Action item → Go to the line with "## Around the target's G113 and R114" in the records below, then output it and each following line exactly, up to and including the line with "F3N, with the". Skip pictures and add nothing.

Dataset records →
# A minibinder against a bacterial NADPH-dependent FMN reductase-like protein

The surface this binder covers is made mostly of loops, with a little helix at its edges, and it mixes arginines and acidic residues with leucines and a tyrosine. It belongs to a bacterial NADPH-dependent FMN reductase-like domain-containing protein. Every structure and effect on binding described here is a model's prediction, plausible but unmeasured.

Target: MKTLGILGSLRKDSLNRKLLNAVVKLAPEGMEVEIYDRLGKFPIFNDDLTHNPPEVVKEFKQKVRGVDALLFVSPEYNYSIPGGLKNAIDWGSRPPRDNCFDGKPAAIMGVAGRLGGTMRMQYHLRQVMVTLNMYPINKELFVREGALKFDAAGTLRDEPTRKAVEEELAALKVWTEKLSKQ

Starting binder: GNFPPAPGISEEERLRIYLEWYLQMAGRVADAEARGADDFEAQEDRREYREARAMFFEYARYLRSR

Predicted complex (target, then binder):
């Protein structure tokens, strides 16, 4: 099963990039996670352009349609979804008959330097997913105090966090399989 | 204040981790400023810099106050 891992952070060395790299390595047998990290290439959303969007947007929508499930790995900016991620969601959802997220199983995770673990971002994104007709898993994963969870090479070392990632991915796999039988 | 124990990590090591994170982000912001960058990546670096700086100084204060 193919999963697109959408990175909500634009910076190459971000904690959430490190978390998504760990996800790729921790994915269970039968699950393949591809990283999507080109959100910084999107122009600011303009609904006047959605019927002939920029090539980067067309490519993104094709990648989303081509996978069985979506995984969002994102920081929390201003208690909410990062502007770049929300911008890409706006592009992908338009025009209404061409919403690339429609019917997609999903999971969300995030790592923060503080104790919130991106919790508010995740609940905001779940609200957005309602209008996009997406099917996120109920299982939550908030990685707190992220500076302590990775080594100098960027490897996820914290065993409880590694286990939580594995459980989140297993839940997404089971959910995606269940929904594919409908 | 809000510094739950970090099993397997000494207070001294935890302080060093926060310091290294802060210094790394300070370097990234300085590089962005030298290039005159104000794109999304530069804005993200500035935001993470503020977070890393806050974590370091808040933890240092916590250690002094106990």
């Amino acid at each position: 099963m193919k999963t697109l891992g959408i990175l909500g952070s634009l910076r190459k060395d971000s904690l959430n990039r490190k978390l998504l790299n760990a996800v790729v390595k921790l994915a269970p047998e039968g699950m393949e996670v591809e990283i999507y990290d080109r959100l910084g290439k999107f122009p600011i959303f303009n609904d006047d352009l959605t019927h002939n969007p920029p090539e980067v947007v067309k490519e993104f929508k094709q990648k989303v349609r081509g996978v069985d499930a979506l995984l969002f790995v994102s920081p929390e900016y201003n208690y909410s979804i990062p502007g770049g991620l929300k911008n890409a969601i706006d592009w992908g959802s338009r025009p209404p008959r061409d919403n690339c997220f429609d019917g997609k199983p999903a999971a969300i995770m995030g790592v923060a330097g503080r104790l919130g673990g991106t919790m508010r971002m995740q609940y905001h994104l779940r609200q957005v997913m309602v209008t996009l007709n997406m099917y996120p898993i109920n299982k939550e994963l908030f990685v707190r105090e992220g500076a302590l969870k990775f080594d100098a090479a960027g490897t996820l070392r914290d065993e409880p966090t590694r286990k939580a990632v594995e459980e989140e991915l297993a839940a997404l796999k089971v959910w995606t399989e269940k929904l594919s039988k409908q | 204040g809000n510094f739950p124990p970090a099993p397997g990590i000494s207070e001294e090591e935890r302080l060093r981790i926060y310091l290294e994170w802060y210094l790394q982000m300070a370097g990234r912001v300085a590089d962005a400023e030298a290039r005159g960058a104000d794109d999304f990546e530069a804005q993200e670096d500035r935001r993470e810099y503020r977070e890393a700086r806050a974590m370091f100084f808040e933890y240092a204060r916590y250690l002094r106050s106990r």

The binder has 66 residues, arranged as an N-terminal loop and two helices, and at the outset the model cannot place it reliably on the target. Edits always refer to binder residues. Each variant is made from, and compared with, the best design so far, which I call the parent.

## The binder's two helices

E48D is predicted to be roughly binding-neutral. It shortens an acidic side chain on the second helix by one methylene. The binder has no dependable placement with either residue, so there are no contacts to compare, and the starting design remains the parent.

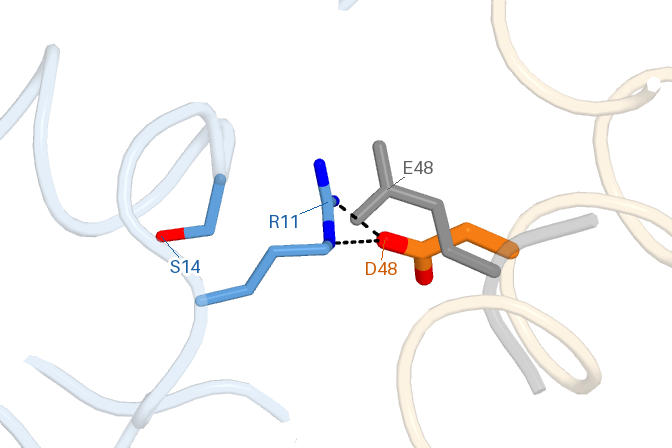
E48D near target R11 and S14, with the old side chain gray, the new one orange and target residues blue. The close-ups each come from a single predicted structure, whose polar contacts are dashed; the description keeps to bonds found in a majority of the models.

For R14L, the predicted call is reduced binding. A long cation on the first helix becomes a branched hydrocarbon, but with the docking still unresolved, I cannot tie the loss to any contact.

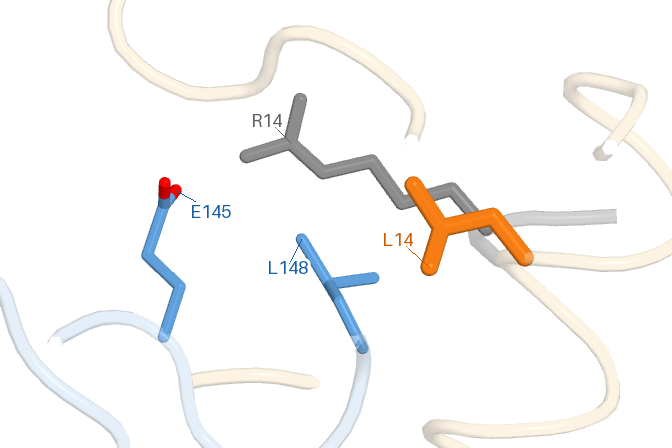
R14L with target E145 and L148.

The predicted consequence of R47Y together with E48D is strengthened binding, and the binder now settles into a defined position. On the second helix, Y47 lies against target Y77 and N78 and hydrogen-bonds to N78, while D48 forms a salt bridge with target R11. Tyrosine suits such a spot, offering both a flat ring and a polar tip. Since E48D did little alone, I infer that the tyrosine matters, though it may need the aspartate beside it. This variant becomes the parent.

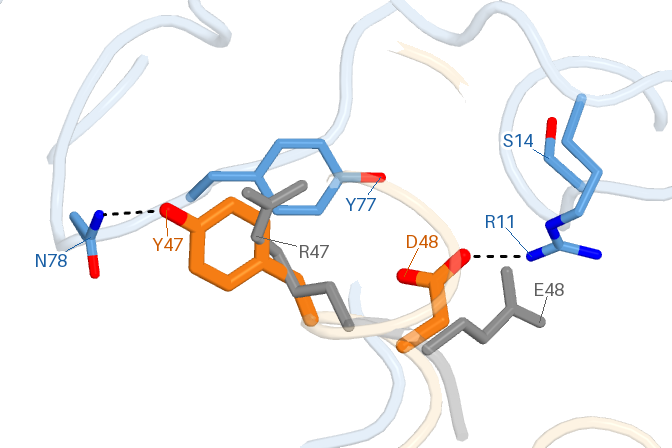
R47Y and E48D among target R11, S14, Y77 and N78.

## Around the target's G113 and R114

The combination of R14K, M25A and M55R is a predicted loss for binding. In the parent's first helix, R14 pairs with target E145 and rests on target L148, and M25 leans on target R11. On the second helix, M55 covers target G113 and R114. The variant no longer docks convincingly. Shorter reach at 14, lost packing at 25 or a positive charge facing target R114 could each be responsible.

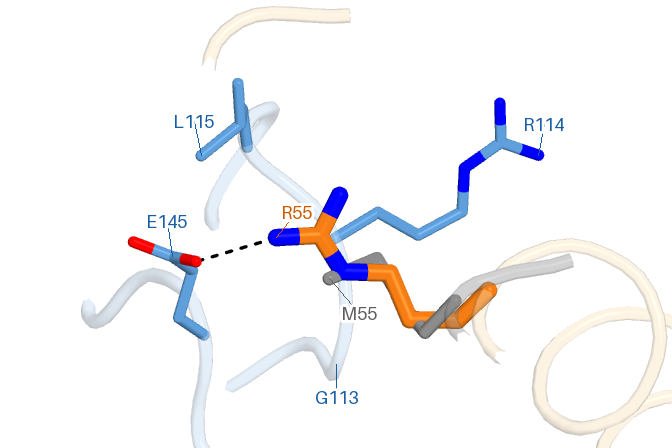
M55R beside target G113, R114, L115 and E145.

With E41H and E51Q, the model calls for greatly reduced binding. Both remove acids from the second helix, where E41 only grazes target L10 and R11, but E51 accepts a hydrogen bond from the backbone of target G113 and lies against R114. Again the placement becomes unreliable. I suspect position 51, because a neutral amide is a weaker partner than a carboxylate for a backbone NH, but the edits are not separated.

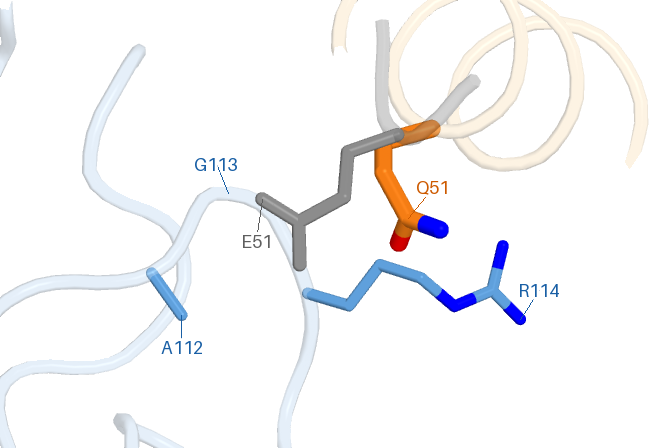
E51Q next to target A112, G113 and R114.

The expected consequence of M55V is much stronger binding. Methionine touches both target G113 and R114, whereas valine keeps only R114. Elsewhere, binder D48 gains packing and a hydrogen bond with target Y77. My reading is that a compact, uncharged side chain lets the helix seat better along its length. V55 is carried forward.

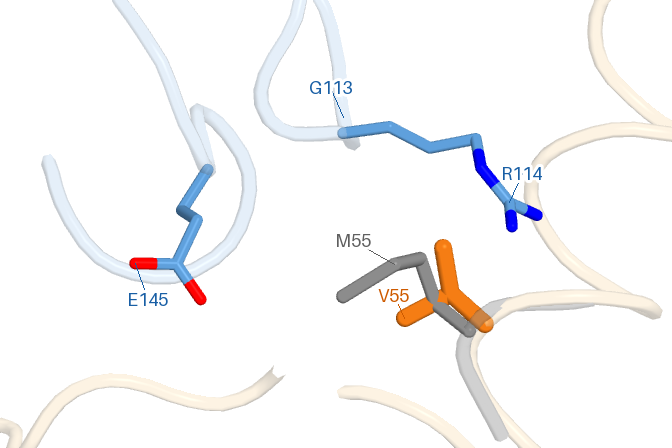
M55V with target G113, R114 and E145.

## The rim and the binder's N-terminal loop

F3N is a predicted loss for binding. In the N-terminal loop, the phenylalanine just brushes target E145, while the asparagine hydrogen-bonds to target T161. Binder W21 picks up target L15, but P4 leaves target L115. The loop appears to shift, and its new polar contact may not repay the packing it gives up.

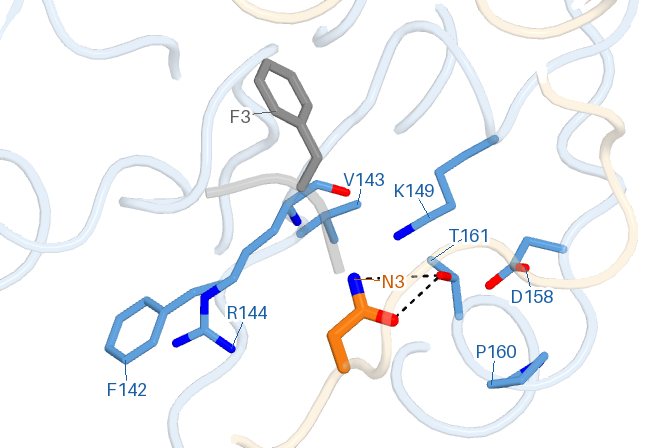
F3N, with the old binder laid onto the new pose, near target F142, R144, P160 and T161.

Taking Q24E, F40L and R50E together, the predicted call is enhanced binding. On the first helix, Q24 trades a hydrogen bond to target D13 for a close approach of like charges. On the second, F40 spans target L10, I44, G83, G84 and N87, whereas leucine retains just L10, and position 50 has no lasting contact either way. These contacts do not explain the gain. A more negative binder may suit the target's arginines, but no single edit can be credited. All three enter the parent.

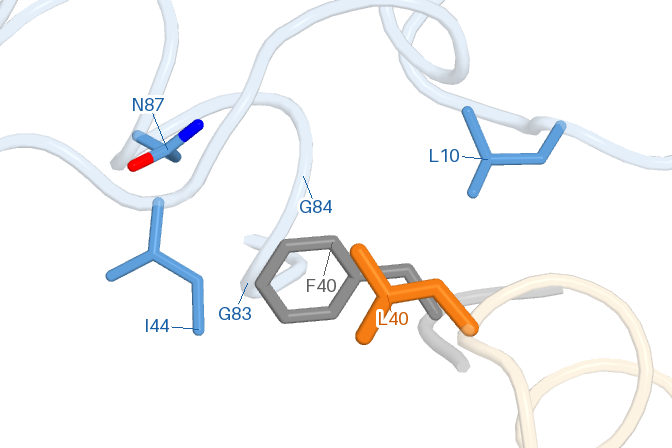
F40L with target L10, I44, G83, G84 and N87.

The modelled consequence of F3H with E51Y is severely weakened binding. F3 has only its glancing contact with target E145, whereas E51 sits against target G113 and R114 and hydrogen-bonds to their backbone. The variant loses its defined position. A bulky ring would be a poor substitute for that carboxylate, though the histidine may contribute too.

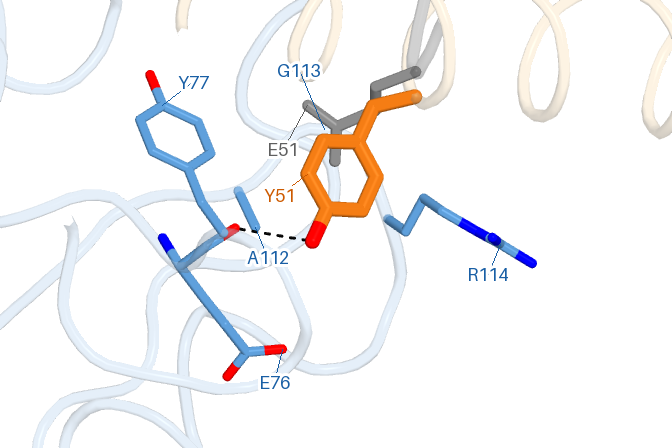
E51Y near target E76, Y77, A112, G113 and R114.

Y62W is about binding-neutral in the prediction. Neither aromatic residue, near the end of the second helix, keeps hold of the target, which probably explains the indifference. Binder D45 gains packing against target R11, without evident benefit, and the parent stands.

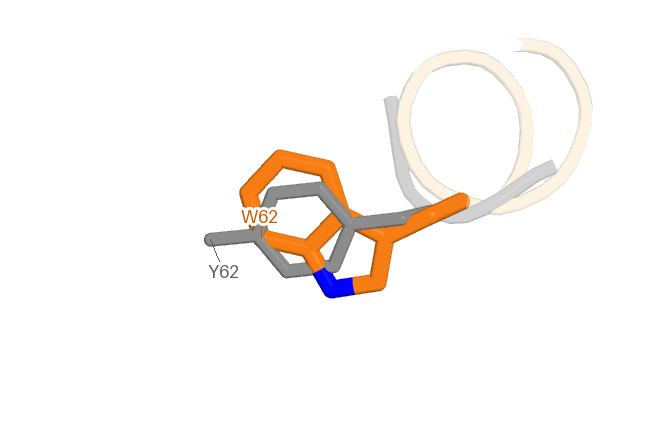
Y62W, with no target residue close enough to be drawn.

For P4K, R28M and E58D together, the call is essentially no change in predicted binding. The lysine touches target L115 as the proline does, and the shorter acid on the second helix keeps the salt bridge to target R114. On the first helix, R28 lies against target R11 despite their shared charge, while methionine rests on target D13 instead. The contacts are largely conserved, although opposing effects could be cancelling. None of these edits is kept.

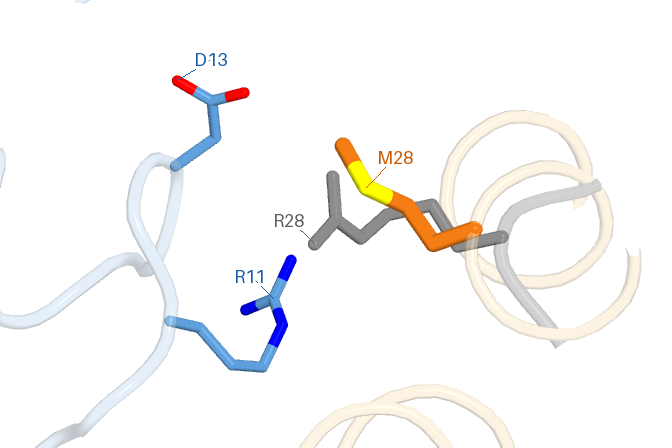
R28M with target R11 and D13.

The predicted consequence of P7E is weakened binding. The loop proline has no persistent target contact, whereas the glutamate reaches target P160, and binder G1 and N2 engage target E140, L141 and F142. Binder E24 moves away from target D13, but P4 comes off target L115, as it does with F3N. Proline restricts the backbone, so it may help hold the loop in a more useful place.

Response for this exercise →
## Around the target's G113 and R114

The combination of R14K, M25A and M55R is a predicted loss for binding. In the parent's first helix, R14 pairs with target E145 and rests on target L148, and M25 leans on target R11. On the second helix, M55 covers target G113 and R114. The variant no longer docks convincingly. Shorter reach at 14, lost packing at 25 or a positive charge facing target R114 could each be responsible.

M55R beside target G113, R114, L115 and E145.

With E41H and E51Q, the model calls for greatly reduced binding. Both remove acids from the second helix, where E41 only grazes target L10 and R11, but E51 accepts a hydrogen bond from the backbone of target G113 and lies against R114. Again the placement becomes unreliable. I suspect position 51, because a neutral amide is a weaker partner than a carboxylate for a backbone NH, but the edits are not separated.

E51Q next to target A112, G113 and R114.

The expected consequence of M55V is much stronger binding. Methionine touches both target G113 and R114, whereas valine keeps only R114. Elsewhere, binder D48 gains packing and a hydrogen bond with target Y77. My reading is that a compact, uncharged side chain lets the helix seat better along its length. V55 is carried forward.

M55V with target G113, R114 and E145.

## The rim and the binder's N-terminal loop

F3N is a predicted loss for binding. In the N-terminal loop, the phenylalanine just brushes target E145, while the asparagine hydrogen-bonds to target T161. Binder W21 picks up target L15, but P4 leaves target L115. The loop appears to shift, and its new polar contact may not repay the packing it gives up.

F3N, with the old binder laid onto the new pose, near target F142, R144, P160 and T161.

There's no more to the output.